▶ EXERCISE OBJECTIVE
Reproduce only what runs from the line containing "What about V99S" to the line containing "V99S near target E100." in the records below, inclusive. Keep it exact, and keep the pictures out.

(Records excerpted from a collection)
.....

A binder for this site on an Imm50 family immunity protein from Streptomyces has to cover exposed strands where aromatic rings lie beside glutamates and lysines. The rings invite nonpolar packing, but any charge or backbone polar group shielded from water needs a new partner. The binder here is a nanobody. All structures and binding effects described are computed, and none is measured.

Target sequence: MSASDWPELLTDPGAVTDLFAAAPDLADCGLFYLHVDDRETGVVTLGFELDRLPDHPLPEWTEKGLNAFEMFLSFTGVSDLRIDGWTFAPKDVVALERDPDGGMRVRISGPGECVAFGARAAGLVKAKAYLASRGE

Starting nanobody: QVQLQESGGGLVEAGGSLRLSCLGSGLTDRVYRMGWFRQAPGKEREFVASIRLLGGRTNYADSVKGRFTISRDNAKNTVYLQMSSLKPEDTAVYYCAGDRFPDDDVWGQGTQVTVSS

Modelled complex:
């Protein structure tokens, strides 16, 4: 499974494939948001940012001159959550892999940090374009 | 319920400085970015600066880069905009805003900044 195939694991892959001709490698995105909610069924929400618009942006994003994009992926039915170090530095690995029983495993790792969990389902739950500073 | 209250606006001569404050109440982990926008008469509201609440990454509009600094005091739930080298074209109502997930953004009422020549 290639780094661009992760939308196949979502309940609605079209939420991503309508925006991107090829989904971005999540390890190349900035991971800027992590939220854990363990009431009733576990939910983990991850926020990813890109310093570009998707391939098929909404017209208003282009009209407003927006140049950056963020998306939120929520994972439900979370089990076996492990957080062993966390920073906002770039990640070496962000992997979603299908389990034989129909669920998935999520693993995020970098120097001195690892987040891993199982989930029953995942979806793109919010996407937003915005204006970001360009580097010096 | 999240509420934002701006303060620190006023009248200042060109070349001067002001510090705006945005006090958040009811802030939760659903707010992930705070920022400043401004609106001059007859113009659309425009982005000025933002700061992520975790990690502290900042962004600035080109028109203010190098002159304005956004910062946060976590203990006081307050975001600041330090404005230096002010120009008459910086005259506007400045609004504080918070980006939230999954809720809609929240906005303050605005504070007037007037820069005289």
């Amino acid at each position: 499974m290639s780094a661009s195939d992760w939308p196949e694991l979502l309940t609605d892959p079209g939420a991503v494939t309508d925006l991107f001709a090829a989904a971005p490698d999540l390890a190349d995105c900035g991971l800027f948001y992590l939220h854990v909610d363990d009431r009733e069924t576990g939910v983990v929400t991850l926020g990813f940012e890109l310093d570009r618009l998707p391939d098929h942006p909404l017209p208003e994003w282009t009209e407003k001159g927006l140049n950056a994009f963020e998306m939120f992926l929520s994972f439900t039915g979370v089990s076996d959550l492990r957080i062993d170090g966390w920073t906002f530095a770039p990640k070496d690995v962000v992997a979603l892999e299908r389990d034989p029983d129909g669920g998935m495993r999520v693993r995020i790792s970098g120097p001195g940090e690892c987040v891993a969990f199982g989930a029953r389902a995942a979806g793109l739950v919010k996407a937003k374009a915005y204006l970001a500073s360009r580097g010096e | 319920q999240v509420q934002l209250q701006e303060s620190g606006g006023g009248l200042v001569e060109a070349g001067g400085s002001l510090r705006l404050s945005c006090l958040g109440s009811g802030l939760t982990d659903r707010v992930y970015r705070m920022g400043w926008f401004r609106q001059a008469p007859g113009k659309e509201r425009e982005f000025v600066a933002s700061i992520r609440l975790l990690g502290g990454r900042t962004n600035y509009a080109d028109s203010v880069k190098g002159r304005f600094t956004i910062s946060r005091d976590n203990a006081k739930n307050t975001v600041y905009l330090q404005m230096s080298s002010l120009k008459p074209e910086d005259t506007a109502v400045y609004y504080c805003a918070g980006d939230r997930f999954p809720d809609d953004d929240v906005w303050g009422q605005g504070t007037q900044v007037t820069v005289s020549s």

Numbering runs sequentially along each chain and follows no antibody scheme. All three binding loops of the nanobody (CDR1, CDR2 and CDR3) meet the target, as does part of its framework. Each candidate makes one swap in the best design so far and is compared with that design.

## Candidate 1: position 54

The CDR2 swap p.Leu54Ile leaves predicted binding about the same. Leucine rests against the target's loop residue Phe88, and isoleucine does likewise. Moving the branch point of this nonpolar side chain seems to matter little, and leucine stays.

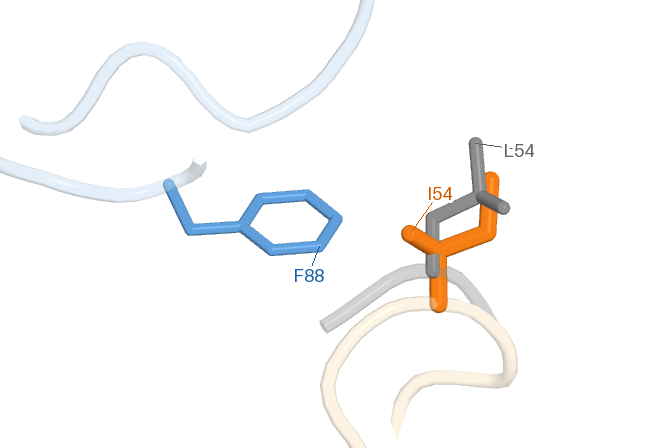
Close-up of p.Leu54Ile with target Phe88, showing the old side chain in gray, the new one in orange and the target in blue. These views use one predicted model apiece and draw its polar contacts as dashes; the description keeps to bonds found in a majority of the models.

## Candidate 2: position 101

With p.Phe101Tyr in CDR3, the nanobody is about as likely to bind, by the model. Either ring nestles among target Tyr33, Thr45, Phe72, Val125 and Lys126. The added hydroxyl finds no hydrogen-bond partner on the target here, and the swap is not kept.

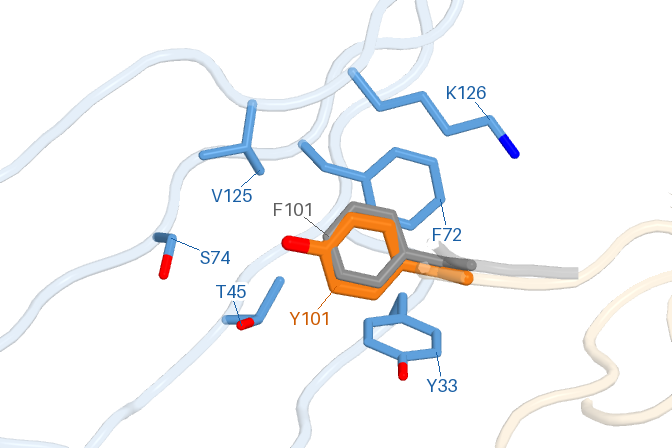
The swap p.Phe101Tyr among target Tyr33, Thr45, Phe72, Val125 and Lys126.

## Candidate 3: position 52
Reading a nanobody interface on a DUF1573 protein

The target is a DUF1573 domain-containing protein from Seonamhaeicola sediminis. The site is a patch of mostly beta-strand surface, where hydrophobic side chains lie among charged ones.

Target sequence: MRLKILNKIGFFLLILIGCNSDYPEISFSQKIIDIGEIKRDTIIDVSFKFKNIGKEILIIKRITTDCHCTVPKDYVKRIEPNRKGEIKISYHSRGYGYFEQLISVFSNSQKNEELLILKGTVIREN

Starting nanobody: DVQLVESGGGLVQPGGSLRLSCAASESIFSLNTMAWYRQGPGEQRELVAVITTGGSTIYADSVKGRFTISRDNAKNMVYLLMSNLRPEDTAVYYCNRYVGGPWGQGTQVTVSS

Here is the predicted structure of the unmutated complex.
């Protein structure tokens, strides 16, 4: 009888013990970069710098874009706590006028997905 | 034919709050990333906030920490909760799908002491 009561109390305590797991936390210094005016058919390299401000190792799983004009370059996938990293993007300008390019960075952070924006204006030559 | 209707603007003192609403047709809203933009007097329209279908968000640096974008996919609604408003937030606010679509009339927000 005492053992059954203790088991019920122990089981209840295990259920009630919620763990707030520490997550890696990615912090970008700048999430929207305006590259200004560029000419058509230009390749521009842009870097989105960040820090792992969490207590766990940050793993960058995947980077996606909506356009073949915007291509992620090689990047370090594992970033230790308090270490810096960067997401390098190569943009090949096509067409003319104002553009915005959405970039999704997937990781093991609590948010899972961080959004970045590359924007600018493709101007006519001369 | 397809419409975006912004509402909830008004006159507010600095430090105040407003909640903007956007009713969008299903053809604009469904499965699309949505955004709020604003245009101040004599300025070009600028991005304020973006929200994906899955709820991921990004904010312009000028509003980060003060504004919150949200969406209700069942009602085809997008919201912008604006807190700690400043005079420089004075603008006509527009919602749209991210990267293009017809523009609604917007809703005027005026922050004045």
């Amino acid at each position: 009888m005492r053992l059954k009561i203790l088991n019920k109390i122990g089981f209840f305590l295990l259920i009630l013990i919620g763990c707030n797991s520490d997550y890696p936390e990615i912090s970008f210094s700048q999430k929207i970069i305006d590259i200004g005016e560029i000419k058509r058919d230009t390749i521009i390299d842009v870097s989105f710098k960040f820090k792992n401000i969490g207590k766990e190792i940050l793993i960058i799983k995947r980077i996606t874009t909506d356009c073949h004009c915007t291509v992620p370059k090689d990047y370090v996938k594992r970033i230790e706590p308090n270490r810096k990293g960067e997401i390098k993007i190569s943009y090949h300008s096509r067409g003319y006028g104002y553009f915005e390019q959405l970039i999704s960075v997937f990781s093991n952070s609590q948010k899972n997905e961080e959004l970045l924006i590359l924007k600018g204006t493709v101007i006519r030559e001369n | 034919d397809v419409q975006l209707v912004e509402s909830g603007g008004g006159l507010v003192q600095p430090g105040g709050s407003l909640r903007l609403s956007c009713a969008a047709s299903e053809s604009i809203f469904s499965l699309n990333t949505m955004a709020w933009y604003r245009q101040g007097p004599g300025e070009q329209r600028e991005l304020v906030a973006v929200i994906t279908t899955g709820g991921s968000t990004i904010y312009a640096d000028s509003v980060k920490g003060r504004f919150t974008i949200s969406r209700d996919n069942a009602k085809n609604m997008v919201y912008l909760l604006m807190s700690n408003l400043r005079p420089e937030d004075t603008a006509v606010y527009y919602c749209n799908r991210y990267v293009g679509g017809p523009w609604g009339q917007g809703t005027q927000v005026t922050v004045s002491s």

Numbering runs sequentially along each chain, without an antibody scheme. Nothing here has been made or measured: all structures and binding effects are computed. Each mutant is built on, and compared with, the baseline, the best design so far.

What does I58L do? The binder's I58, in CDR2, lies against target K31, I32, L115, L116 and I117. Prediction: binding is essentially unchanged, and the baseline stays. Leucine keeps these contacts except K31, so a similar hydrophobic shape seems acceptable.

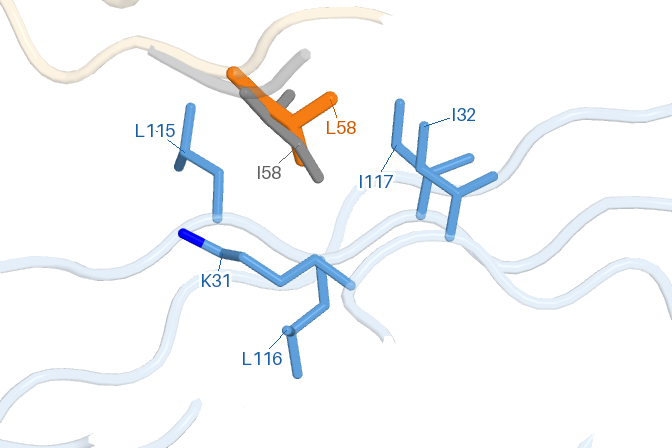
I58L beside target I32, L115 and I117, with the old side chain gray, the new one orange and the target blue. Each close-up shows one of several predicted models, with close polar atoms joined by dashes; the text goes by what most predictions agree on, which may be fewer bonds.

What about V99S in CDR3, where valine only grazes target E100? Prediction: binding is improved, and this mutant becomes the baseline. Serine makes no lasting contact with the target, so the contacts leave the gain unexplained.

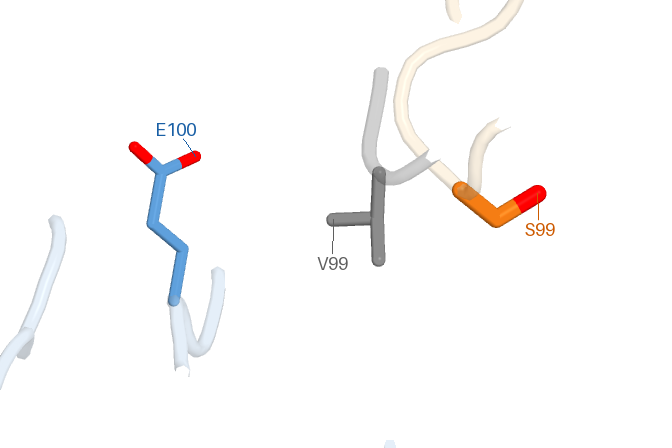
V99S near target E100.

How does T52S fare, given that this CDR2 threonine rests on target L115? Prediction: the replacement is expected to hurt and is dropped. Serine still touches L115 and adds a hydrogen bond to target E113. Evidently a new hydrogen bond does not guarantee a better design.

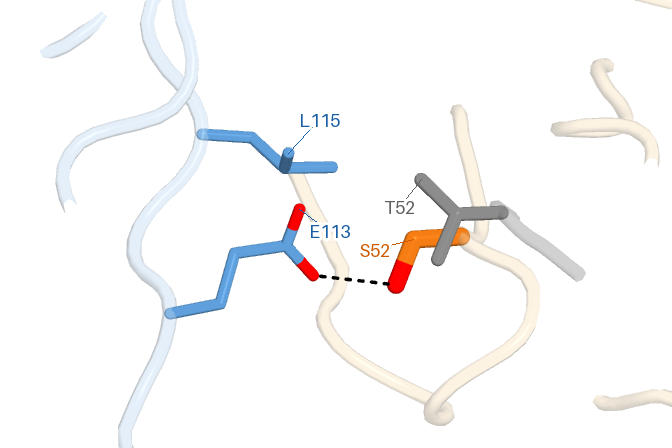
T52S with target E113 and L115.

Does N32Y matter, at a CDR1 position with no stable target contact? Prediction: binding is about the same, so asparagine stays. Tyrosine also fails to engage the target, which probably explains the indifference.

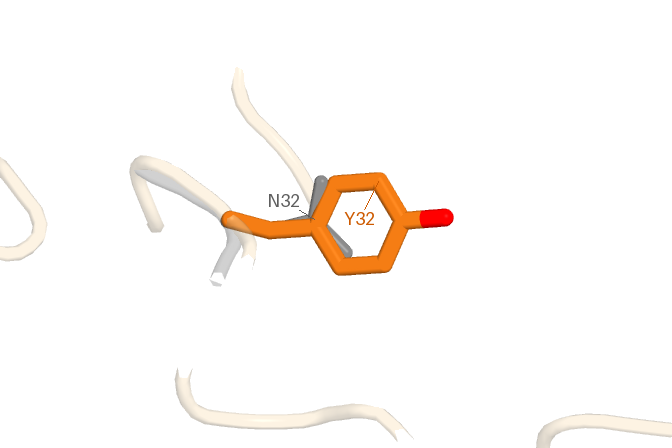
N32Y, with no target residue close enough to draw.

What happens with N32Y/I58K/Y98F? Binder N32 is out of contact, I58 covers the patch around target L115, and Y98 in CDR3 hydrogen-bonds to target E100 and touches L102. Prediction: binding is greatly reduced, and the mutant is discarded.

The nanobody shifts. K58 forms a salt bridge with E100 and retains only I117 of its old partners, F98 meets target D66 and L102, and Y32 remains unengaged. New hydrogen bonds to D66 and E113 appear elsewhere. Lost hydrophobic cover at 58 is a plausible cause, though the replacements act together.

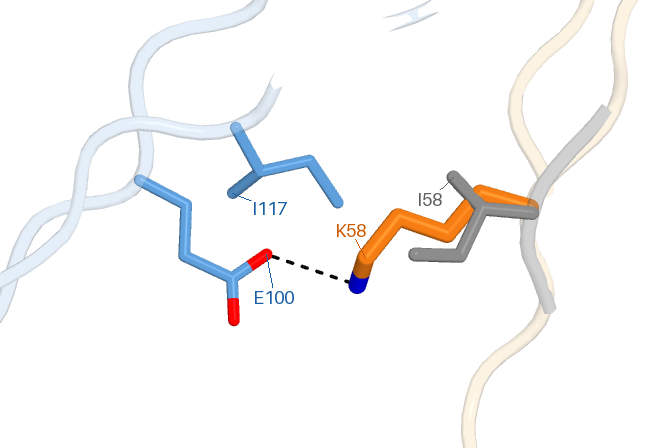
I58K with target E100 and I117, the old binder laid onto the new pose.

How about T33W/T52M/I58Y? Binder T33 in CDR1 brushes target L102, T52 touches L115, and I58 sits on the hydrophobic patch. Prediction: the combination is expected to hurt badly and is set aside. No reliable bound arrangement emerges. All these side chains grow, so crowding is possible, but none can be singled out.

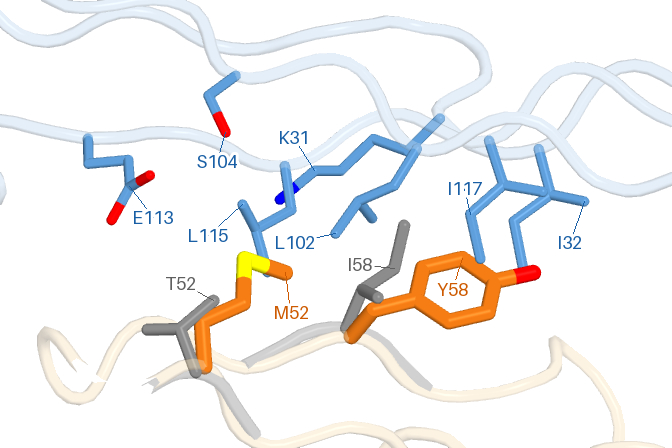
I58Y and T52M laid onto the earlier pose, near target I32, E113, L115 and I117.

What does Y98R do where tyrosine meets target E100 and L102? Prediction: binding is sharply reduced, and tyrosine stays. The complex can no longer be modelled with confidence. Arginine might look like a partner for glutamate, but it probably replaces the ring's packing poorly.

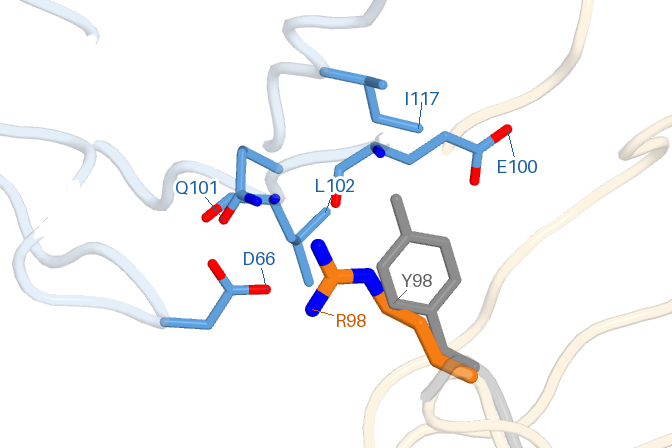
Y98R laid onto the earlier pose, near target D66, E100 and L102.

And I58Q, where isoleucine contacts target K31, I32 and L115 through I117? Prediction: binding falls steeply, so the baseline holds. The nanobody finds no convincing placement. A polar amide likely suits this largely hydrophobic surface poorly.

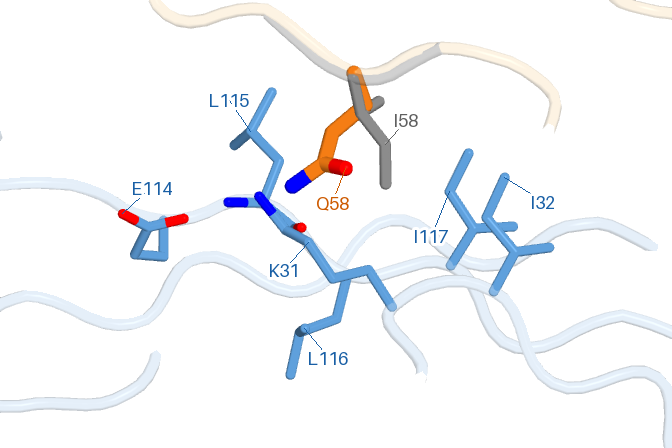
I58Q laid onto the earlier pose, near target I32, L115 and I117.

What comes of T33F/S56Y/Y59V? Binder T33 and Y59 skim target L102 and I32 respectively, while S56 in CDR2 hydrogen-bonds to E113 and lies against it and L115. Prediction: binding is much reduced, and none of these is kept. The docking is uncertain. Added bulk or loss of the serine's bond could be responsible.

.....

▶ COMPLETED EXERCISE
What about V99S in CDR3, where valine only grazes target E100? Prediction: binding is improved, and this mutant becomes the baseline. Serine makes no lasting contact with the target, so the contacts leave the gain unexplained.

V99S near target E100.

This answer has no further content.